Bergman Island is an intentionally ephemeral, frictionless bit of meta-fiction, conceptually justifiable but all the more frustrating for it.


Mia Hansen-Løve’s Bergman Island is, quite literally, an insular film. Set almost entirely on the island of Fårö, where the legendary Swedish filmmaker lived and shot a number of his most celebrated features, it looks at a place that has become a focal point for all things Bergman, playing host to fervent devotees and idle tourists alike. But over its runtime, the film also raises a number of concerns more specific to, well, an artist such as Hansen-Løve: the familiar anxiety of artistic influence, the relationship between art and (family) life, not to mention the pleasures and perils of a creative partnership. The latter inevitably brings to mind the director’s former relationship with Olivier Assayas, who not too long ago directed Non-Fiction (2018), a film that covered similar thematic territory. Indeed, the film’s French title, Double vies, would work pretty well for Bergman Island, too, a film that, over its runtime, presents parallels and doublings aplenty, continually folding in on itself in unexpected, if not always productive ways.

In Bergman Island’s first hour, we mainly follow Chris (Vicky Krieps) and Tony (Tim Roth), a filmmaking couple invited to do a residency on Fårö courtesy of the Bergman Foundation.
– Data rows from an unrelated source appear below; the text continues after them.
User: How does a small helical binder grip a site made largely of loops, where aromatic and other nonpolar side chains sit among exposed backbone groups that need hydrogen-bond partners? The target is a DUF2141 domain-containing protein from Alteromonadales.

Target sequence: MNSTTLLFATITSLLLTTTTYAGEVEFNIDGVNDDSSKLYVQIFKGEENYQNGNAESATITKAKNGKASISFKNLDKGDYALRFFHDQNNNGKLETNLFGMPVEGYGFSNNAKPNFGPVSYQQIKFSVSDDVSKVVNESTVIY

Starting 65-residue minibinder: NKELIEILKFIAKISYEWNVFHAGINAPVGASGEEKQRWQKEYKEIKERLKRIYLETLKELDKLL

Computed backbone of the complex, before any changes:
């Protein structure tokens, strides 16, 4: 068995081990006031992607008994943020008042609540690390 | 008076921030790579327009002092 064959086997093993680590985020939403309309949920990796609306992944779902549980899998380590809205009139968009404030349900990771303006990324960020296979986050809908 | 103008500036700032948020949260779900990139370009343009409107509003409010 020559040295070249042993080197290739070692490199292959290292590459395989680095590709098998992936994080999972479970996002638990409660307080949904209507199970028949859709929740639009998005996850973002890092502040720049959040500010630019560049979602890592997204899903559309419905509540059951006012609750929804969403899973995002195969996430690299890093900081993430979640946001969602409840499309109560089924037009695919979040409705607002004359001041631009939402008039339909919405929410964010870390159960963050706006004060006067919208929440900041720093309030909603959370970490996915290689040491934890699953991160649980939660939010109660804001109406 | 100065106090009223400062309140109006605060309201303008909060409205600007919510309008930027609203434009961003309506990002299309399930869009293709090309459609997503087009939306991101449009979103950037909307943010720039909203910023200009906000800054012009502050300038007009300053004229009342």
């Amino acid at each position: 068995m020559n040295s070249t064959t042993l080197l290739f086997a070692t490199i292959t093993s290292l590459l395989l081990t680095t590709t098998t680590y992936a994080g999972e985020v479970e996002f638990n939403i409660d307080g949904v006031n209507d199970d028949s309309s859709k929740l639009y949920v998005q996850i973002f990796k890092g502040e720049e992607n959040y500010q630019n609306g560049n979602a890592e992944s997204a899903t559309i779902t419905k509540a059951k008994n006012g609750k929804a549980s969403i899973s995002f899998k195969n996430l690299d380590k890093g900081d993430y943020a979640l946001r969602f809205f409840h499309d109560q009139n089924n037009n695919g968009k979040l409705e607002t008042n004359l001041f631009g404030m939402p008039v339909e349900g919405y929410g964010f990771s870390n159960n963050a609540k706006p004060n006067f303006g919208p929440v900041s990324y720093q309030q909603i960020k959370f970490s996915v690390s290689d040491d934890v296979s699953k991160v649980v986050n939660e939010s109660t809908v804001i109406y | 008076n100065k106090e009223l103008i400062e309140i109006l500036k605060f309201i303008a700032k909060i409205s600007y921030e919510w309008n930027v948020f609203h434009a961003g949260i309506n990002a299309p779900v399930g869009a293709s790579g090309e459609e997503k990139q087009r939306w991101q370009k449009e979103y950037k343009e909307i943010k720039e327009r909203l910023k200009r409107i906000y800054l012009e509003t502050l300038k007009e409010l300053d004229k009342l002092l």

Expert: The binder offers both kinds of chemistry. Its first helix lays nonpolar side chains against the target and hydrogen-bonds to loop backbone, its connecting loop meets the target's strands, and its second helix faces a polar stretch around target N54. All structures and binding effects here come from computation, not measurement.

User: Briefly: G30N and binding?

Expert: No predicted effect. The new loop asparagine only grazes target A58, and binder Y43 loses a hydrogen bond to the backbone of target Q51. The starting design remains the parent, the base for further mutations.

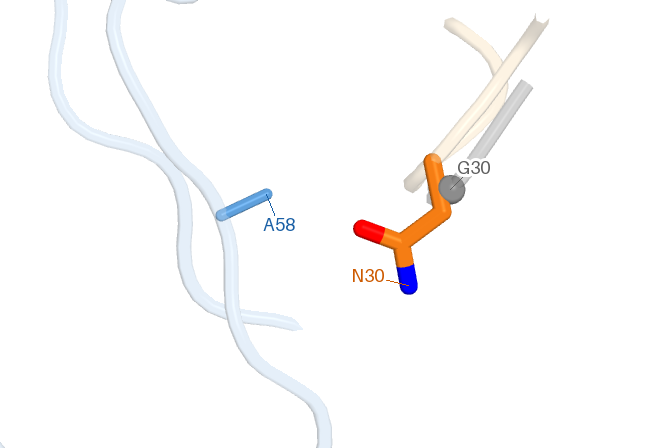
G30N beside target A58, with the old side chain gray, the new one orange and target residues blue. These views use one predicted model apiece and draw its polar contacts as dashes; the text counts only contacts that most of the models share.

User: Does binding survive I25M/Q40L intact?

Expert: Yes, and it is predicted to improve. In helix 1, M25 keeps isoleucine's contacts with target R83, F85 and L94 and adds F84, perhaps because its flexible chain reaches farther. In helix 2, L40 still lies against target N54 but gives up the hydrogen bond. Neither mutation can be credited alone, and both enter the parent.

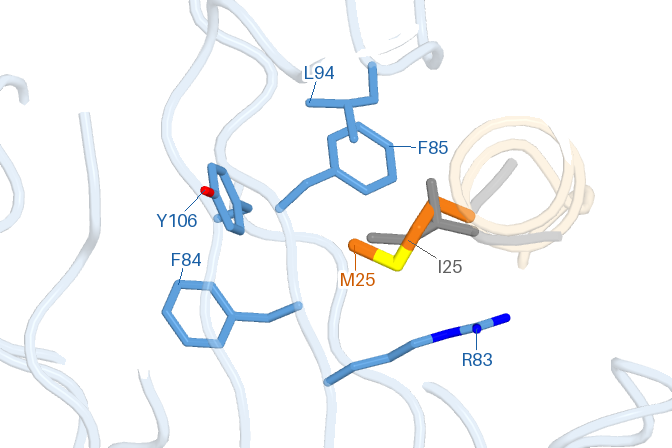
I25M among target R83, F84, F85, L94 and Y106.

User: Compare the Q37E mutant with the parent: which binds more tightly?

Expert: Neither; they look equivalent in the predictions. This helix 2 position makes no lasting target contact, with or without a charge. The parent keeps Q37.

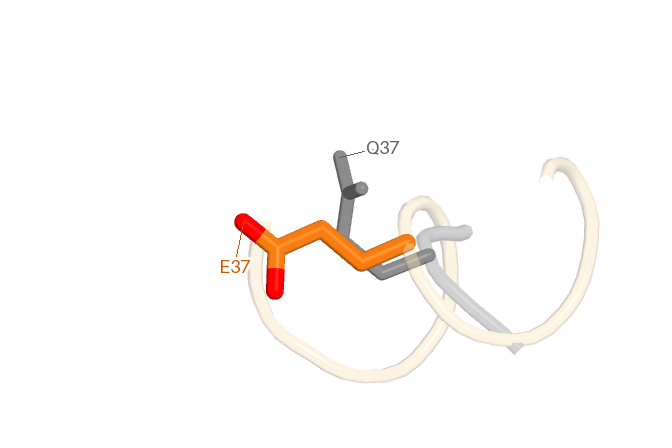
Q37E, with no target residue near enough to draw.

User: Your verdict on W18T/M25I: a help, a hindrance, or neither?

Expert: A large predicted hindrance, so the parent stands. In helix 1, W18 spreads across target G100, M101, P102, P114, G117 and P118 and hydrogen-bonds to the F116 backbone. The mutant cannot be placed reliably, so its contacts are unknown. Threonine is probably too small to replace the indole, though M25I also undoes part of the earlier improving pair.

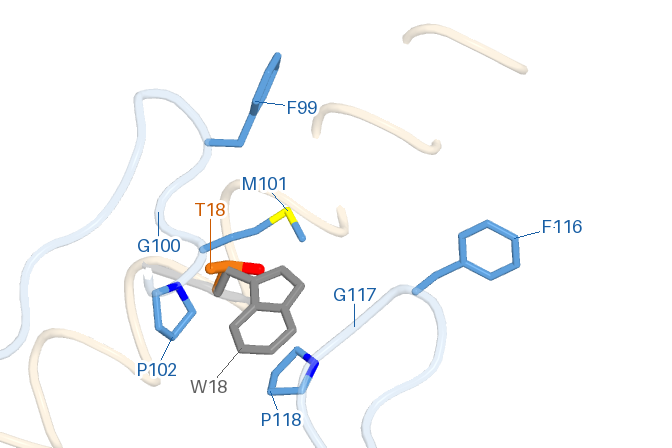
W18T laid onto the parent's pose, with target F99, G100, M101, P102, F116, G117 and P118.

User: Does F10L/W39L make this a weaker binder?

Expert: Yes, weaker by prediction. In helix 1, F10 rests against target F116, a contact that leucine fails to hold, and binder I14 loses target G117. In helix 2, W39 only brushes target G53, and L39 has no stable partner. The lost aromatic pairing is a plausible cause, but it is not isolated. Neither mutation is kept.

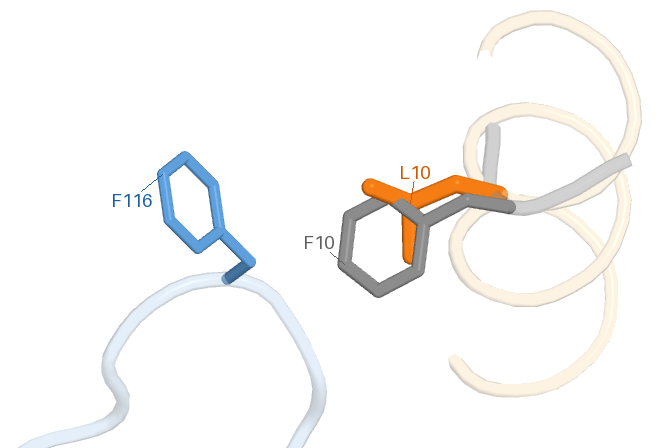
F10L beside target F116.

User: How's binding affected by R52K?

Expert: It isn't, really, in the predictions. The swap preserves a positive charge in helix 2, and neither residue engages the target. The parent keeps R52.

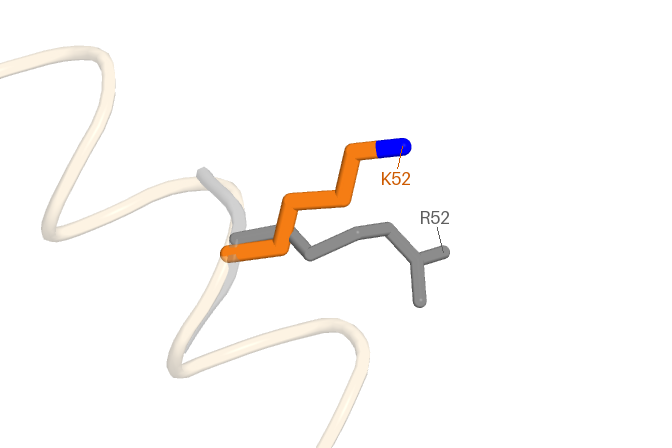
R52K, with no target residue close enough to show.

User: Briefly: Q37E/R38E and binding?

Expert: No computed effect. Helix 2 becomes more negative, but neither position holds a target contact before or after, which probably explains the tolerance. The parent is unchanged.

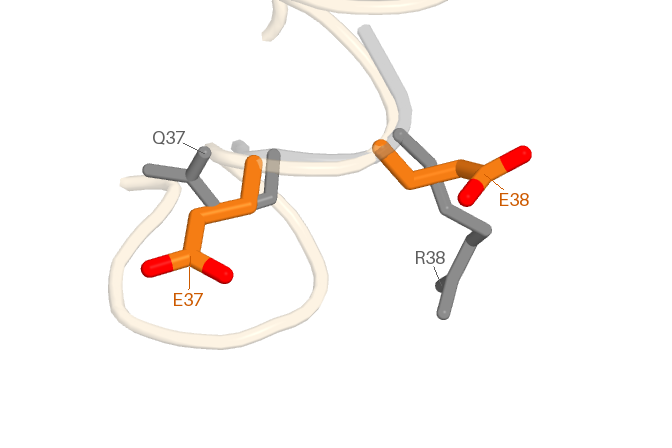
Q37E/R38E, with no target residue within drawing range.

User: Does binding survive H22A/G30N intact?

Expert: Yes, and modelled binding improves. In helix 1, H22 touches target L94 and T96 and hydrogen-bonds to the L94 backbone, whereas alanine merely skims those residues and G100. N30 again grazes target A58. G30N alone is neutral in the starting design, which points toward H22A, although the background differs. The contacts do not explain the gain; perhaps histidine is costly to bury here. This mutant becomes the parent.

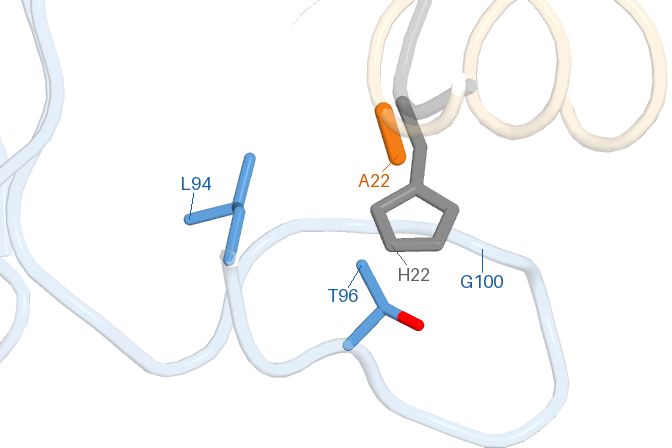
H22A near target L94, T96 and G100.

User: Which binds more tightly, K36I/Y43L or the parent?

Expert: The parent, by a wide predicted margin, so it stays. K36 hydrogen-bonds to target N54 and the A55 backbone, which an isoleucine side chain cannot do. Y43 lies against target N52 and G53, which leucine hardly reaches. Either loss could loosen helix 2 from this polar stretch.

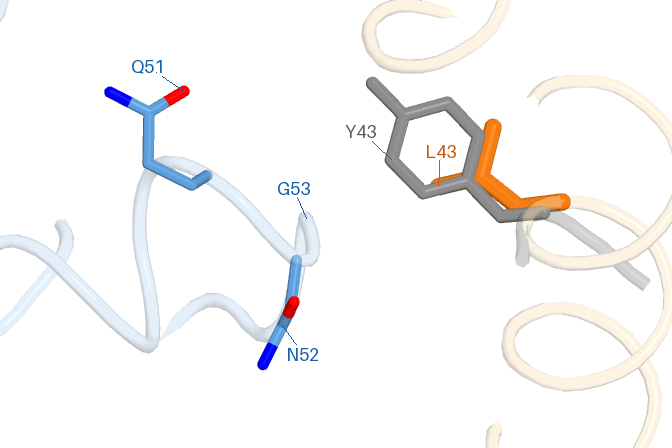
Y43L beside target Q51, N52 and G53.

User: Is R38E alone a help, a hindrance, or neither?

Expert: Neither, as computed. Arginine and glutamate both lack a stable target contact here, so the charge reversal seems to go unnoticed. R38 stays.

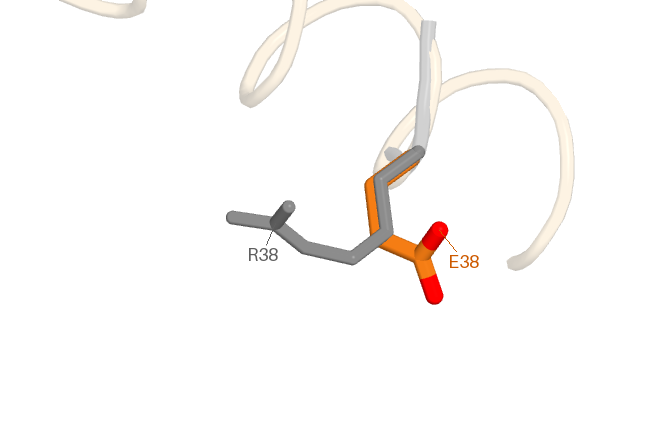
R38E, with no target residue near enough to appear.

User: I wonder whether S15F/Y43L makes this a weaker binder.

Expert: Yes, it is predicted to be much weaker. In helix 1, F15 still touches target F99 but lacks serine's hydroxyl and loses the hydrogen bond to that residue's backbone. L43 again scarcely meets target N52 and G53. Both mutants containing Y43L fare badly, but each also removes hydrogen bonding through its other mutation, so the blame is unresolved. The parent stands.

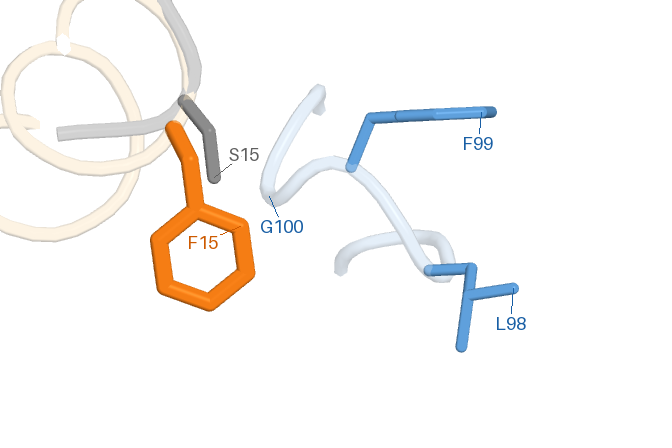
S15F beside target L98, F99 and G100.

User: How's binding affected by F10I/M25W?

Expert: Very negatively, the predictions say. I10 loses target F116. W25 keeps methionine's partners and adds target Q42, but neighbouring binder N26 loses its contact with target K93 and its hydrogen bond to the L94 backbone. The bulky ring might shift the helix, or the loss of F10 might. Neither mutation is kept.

Both express some admiration for Bergman, but the former’s position is undoubtedly the more complicated one, the director’s real-life cruelty and neglect of family (specifically his nine children) frustrating her desire for “a certain coherence” between life and art. This ambivalence understandably informs much of her stay: Bergman’s presence all but shadows the film’s locations, and the island thus presents Chris with a kind of crisis, a creative confrontation given physical form. This in turn informs the film’s second half, which brings to life a script idea that Chris narrates to Tony, about a young woman, Amy (Mia Wasikowska), who reconnects with a former flame, Joseph (Anders Danielsen Lie), while attending a wedding on Fårö. We return to the Chris–Tony A-story periodically, but the Amy–Joseph B-story is clearly meant to develop the same anxieties in a different context.

What Bergman Island offers, ultimately, is a kind of riddle in a mirror: much of its interest lies simply in the opportunity to step into and out of the looking glass, as it were. Trouble is, this canny framework comes at the expense of the behavioral ambiance and conceptual tension that usually animate Hansen-Løve’s work. Her best films, such as All Is Forgiven and Things to Come, present a kind of linear development augmented by a kind of perpendicular perspective. Here, though, the conceit presents something more like two parallel trajectories, which negate rather than reinforce each other. The film is, to be sure, not short on ideas, and it does contain at least one perfect line delivery (Roth’s “Bergman Safari, babe”). But the final impression is of an intentionally ephemeral, frictionless meta-fiction — conceptually justifiable and all the more frustrating for it.